Which gets me to the three Ps. Came to me in a dream, funnily enough. Perseverance, patience, and peace. Works in hitch-hiking; works in painting; works in everything. Don't want, don't try, no guilt, just do, and love doing it! We do it, "just DO it(deep down even the most stubborn and ornery know the fun is in the doing)," and let come what may.

Again, do whatever it is you do as an artist(no one can take that away from you). Don't want results, don't try, and that means success, appreciation, recognition, respect, gallery, money, any of it. Don't feel guilty because you're surrounded by idiots who think that those are the measures of being an artist(the guy who came up with "eyes on the prize" was of course blinded by want, and should have had his eyes poked out with a stick). You know better. Trust yourself. Just do, and be happy. Peace.

Why an artist like Rothko, whose work represented nothing if not this very idea of faith, should have folded so badly in the end, should give us all pause, and make these three Ps that much more imperative. Whatever else happened to him and so many other artists, whatever caused him to abandon the two essential principles of faith: I can do it, and It will be ok, I'll never know, but this is why we call the straight and narrow the razor's edge.

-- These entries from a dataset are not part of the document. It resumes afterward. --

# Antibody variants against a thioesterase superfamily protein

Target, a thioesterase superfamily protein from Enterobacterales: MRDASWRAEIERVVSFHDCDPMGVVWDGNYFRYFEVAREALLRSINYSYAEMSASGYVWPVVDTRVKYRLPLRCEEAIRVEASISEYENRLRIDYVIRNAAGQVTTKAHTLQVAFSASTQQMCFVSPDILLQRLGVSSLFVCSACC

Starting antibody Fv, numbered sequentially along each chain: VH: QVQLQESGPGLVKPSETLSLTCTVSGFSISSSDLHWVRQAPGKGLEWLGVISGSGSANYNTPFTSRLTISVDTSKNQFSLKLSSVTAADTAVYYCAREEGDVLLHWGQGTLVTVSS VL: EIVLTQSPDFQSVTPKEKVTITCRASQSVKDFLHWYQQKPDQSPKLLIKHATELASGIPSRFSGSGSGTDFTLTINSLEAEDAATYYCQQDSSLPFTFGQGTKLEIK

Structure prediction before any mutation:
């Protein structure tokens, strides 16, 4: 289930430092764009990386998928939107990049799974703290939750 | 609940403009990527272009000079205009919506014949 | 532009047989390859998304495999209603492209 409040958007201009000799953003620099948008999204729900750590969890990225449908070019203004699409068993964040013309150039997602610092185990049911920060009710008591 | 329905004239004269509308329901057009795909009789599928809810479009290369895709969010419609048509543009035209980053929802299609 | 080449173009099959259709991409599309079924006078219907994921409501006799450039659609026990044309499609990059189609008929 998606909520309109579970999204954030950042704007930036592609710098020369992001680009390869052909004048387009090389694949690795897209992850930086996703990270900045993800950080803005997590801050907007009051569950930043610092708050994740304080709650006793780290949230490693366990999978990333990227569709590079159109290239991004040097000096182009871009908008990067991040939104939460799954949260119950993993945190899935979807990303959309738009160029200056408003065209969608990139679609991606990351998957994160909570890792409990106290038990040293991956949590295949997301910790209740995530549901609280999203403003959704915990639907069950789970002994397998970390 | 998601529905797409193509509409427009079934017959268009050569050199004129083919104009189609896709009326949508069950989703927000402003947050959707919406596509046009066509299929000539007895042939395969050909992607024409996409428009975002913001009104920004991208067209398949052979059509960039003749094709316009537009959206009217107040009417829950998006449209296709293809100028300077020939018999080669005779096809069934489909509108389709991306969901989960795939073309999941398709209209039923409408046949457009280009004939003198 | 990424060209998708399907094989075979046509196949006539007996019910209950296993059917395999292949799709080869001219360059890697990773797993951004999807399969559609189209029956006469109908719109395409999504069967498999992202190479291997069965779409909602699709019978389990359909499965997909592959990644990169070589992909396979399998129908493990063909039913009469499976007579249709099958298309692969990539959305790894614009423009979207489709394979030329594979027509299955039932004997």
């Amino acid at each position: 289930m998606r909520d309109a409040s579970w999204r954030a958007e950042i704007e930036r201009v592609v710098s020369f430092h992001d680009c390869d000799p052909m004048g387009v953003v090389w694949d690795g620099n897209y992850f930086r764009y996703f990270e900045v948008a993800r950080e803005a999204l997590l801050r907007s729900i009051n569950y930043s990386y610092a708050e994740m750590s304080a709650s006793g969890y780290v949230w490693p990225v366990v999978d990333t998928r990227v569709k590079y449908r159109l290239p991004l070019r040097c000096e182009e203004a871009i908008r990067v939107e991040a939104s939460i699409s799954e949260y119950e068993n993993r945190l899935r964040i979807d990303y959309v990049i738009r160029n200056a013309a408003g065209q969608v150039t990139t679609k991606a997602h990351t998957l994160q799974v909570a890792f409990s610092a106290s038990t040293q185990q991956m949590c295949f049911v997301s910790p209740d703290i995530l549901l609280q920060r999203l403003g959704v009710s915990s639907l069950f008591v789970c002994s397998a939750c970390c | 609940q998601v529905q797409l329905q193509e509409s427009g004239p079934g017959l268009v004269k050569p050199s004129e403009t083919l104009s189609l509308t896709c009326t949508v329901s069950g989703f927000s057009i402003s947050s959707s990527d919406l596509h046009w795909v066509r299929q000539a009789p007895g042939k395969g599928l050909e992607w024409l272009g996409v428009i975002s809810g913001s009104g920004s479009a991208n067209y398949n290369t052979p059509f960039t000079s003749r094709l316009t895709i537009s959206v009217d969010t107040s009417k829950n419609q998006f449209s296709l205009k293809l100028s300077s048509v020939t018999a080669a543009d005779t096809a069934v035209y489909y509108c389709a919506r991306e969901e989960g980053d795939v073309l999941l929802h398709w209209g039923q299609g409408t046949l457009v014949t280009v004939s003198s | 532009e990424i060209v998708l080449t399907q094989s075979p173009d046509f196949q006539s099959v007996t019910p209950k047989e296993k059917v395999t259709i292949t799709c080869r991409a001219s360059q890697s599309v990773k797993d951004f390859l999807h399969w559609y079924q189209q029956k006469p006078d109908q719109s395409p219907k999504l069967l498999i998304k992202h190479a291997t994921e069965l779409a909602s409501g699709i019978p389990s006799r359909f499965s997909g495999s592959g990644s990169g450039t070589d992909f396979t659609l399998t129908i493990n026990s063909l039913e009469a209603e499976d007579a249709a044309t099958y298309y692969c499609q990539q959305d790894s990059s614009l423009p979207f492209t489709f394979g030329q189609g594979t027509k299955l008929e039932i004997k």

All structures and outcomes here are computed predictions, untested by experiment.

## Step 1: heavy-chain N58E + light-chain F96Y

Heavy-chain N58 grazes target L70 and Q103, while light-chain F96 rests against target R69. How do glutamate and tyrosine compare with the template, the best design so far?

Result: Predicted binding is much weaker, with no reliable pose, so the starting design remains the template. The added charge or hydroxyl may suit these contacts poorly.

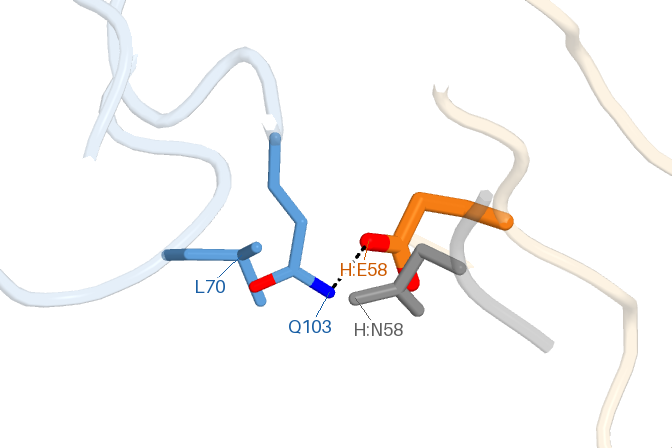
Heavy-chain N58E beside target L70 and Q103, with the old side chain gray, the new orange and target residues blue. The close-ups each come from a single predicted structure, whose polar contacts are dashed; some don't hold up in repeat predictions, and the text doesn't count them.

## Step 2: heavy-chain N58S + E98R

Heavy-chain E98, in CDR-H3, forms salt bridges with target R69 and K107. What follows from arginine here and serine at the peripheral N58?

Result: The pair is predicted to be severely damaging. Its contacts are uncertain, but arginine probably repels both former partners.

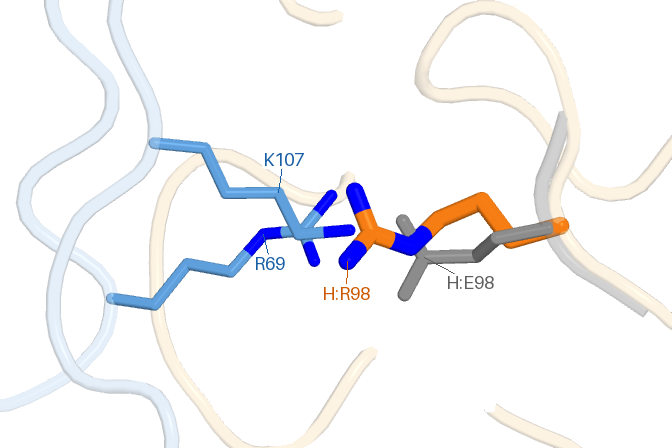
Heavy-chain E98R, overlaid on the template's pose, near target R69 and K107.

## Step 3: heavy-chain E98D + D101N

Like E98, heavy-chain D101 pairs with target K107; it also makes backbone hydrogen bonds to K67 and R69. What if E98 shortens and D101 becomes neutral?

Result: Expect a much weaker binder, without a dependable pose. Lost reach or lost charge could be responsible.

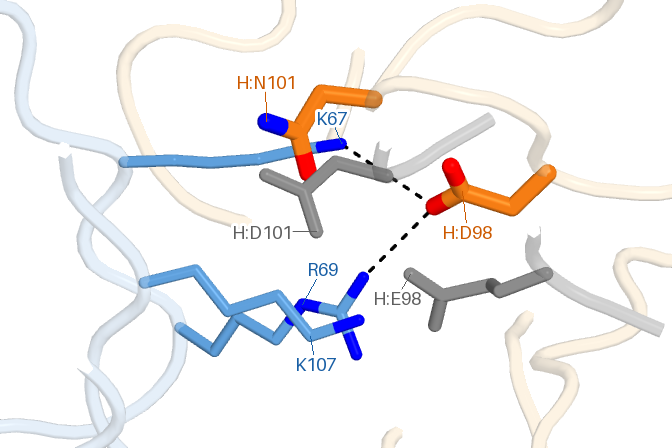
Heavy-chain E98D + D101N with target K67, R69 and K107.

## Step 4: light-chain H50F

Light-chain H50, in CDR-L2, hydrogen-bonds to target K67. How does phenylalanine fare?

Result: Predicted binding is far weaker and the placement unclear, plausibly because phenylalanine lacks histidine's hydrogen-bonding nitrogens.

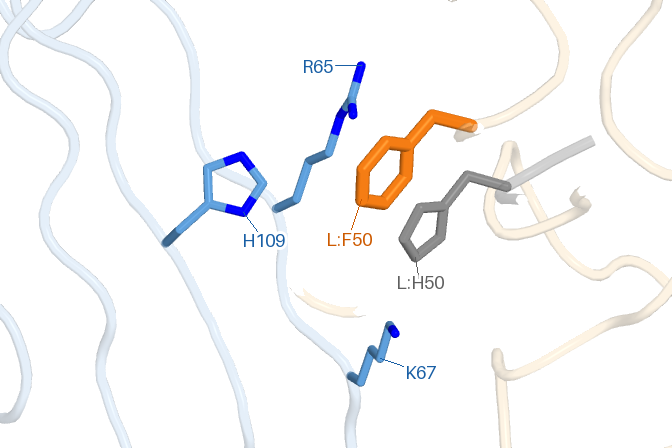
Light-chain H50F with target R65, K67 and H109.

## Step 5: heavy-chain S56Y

Rothko is now more than anything a cautionary tale.

When you stumble, when your green grass has been taken from you, get it back. Somehow, someway. And know that it will come back, somehow and someway. I'm an atheist but the religious proverb: god helps those who help themselves, resonates with these principles. You can do it, and it will be ok. A two part harmony. Perseverance and patience; and peace.